Bay Area African American Women in Music: Jazz singer Tiffany Austin Shifts Career into High Gear



Singer Tiffany Austin was on cloud nine last Friday.


National Public Radio had just broadcast a rave review by critic Kevin Whitehead on its popular “Fresh Air” program of her debut CD, “Nothing but Soul,” which Austin released independently in June.


Whitehead characterized the album as “a convincing calling card,” adding, “She’s got that flexible voice, excellent pitch and rhythm, and she can weave her own line around a melody and still let you hear the original behind it.”


Austin graduated from UC Berkeley’s Boalt School of Law in 2012 but didn’t take the bar exam, having instead decided to pursue a full-time career as a jazz singer.


She has performed over the years in her native Los Angeles, London, Tokyo, and in the Bay Area at the SFJAZZ Center, Yoshi’s, the Red Polly Art House, the Sound Room and Café Stritch. Last year, Austin performed at Jazz at Lincoln Center in New York City with choreographer Nicole Klaymoon’s Embodiment Project.


She recently appeared at New York’s Whynot Jazz Room for two nights backed by drummer Tommy Campbell’s trio, followed by one afternoon as a member of Campbell’s Vocal-Eyes group at the prestigious Blue Note.
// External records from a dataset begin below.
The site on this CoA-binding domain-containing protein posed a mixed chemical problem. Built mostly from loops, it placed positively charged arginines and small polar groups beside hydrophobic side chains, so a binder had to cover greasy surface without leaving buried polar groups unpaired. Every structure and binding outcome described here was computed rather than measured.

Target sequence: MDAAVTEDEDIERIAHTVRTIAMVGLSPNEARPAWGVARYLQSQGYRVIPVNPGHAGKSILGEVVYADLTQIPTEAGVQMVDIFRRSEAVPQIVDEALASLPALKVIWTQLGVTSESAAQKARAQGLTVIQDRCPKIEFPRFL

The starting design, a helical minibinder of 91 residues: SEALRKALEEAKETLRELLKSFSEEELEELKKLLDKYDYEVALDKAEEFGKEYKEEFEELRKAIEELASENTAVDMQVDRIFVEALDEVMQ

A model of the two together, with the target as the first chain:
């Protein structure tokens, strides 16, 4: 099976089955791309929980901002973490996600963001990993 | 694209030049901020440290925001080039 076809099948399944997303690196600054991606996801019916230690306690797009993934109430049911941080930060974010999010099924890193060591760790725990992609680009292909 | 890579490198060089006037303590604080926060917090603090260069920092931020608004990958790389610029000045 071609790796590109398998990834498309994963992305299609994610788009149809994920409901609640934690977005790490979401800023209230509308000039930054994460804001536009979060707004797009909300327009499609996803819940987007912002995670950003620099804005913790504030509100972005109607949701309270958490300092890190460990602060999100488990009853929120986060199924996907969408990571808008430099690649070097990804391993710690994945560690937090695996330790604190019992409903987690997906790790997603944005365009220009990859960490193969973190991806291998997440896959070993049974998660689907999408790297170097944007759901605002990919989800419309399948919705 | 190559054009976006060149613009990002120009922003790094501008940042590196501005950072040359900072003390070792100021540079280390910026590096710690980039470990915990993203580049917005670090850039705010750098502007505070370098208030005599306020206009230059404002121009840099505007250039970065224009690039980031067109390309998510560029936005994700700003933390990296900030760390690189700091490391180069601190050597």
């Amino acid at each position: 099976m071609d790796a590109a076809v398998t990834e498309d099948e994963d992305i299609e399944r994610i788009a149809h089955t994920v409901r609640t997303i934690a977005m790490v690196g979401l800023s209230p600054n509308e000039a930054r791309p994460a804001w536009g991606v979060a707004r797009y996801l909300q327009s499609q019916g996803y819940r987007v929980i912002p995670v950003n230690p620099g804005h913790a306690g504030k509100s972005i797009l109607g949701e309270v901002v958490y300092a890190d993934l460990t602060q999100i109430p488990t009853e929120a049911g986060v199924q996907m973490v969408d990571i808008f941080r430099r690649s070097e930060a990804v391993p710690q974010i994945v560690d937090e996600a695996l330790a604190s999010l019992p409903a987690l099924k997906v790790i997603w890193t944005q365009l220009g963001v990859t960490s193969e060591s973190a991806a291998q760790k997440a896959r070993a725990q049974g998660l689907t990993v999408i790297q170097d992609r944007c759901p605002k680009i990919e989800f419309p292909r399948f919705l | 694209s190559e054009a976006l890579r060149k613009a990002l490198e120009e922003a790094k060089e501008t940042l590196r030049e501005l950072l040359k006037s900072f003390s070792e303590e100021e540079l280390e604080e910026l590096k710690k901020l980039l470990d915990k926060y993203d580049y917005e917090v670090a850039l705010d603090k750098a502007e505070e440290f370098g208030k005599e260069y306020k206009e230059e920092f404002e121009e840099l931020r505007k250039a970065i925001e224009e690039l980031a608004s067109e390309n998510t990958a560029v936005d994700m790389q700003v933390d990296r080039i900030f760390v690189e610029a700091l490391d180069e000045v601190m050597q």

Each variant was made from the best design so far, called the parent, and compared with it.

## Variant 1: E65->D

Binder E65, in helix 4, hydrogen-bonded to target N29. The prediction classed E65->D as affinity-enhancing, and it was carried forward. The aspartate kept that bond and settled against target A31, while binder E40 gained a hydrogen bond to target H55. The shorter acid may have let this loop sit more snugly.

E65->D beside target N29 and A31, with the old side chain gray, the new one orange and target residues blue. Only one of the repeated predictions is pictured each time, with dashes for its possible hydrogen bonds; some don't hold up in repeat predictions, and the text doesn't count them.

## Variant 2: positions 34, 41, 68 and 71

The singer and Campbell first connected a decade ago while both were living in Tokyo.


“I met him on a gig,” she recalled at her Berkeley apartment. “I scatted. It was my first time ever improvising on stage, and it was terrible. Everybody knew, and he walked up to me and said, ‘You want some improvisation lessons?’ I said, ‘Yes, please.’”
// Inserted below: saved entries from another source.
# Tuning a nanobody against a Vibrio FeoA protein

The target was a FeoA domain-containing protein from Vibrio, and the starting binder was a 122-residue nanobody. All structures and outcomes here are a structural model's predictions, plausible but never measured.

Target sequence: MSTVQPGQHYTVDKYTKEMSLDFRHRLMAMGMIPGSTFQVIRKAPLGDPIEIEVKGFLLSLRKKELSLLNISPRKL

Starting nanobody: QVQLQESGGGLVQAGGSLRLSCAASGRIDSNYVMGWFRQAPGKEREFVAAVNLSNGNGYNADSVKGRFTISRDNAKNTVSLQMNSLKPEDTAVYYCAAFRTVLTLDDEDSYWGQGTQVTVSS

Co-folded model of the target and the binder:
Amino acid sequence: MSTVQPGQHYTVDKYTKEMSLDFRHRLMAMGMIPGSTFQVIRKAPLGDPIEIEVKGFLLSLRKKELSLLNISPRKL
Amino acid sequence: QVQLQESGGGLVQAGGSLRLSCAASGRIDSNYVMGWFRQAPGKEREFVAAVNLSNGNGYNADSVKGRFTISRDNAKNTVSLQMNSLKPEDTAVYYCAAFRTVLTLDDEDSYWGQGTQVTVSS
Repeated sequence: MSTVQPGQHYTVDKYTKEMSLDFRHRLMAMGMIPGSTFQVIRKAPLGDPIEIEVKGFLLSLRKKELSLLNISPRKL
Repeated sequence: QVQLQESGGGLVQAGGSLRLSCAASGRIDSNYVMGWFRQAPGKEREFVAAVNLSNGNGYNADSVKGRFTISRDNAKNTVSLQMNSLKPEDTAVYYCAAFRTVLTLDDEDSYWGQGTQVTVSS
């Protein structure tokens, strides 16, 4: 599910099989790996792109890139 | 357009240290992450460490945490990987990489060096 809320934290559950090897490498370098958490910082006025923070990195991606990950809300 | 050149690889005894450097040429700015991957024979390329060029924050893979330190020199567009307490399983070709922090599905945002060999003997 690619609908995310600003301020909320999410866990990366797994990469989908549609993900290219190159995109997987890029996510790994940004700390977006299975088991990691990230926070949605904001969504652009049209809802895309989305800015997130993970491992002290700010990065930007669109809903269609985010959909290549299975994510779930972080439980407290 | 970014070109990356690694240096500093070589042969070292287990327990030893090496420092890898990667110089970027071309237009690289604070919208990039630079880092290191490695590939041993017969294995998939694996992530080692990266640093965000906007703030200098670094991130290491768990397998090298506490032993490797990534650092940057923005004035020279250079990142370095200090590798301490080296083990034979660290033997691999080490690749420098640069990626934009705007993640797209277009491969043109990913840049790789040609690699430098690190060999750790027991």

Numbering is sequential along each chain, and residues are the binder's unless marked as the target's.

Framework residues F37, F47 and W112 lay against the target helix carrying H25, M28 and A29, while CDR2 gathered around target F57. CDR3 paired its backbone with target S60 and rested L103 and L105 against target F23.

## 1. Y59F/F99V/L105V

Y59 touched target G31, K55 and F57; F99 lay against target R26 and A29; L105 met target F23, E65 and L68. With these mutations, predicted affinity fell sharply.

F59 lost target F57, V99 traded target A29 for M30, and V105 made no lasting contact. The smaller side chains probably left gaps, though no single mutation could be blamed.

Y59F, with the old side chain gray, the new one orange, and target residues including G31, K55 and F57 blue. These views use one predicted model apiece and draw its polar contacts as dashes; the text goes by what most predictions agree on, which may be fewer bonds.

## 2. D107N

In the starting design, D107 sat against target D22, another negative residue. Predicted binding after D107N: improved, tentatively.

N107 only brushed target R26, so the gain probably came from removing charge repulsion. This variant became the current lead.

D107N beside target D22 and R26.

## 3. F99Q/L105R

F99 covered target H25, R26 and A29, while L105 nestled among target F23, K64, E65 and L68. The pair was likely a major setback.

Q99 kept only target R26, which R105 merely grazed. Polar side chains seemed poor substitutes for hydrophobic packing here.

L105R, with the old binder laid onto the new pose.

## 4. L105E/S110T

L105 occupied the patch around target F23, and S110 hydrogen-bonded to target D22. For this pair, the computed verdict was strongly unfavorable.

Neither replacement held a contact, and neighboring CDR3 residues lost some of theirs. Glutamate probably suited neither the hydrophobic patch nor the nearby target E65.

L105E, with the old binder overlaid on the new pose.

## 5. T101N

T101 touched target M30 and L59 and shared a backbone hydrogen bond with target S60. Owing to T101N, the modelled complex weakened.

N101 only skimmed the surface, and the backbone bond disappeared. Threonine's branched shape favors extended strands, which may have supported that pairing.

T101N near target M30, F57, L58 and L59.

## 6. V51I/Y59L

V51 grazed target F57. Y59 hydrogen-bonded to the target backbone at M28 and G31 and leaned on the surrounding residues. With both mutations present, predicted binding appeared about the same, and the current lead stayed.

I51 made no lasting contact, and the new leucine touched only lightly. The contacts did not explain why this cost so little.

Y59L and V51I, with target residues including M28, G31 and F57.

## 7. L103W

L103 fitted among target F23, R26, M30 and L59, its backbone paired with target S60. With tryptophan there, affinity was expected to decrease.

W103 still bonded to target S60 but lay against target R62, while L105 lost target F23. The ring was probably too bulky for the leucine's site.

Austin performs locally with her own group and with bands led by saxophonist Howard Wiley and bassist Marcus Shelby. Since receiving her artist’s residency last year at the Red Polly Art House in San Francisco, she has been developing a Creole music project.


The project was inspired by memories of her grandmother, who spoke Creole French, and recordings from the 1920s and ‘30s by Louisiana Creole accordionist Amede Ardoin, whose innovative style had a profound impact on the growth of both Cajun and zydeco musical styles.
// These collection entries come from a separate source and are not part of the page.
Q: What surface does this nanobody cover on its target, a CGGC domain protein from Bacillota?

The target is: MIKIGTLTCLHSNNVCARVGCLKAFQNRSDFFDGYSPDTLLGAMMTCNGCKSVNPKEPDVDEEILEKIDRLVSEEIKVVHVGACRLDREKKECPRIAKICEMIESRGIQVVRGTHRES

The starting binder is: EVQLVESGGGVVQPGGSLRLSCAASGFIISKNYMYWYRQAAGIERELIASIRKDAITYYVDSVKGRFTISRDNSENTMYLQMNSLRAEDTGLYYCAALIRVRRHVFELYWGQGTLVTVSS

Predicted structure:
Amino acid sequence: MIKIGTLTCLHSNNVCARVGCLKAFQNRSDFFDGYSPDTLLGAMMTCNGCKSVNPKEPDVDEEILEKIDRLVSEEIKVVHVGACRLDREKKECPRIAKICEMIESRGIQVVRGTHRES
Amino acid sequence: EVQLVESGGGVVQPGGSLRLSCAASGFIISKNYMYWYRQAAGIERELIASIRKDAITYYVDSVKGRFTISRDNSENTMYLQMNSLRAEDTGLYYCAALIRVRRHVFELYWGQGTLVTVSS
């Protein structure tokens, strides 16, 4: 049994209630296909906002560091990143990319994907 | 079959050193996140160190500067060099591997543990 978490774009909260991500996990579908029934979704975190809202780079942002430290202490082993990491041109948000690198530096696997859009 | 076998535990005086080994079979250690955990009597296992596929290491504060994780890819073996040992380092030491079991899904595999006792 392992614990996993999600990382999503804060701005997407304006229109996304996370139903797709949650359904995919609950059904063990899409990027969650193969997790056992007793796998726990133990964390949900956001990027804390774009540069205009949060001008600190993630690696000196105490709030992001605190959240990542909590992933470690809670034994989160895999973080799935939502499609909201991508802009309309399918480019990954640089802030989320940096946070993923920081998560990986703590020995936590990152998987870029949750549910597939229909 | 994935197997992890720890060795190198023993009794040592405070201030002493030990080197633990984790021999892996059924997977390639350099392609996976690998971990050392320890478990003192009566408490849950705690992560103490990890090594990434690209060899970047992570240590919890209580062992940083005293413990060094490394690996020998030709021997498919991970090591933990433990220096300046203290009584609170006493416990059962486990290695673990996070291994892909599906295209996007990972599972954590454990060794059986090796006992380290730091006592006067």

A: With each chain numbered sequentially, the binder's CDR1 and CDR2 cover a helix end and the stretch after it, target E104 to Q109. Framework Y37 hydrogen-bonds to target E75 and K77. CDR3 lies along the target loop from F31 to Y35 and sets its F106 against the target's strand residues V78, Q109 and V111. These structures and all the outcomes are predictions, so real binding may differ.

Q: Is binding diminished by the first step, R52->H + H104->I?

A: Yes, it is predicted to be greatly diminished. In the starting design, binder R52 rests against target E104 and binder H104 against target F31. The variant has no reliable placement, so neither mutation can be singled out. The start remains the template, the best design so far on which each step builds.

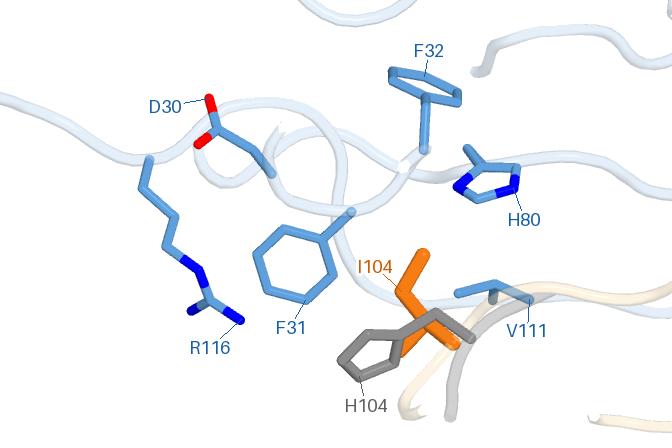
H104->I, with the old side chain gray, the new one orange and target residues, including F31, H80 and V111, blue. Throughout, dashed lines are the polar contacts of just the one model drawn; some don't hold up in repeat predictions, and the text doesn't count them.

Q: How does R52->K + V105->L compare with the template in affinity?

“I was really interested in the Harlem Renaissance,” Austin explained. “A lot of people focus on Harlem, but I wanted to know what was happening all over Black America. I started looking for what was happening in Louisiana at the time – New Orleans versus rural – and that’s how I came upon Amede Ardoin.”


“His story was so compelling, and when I listened to the music, it didn’t resemble anything I’d heard before,” she said. “I couldn’t believe that such an influential artist’s name wasn’t more prevalent in musical circles.”


Austin will perform a set of jazz and Creole music on Friday, Oct. 2 at 6:30 p.m. at the Presidio Officers’ Club, 50 Moraga Ave. in San Francisco, as part of a free concert sponsored by the San Francisco Friends of Chamber Music.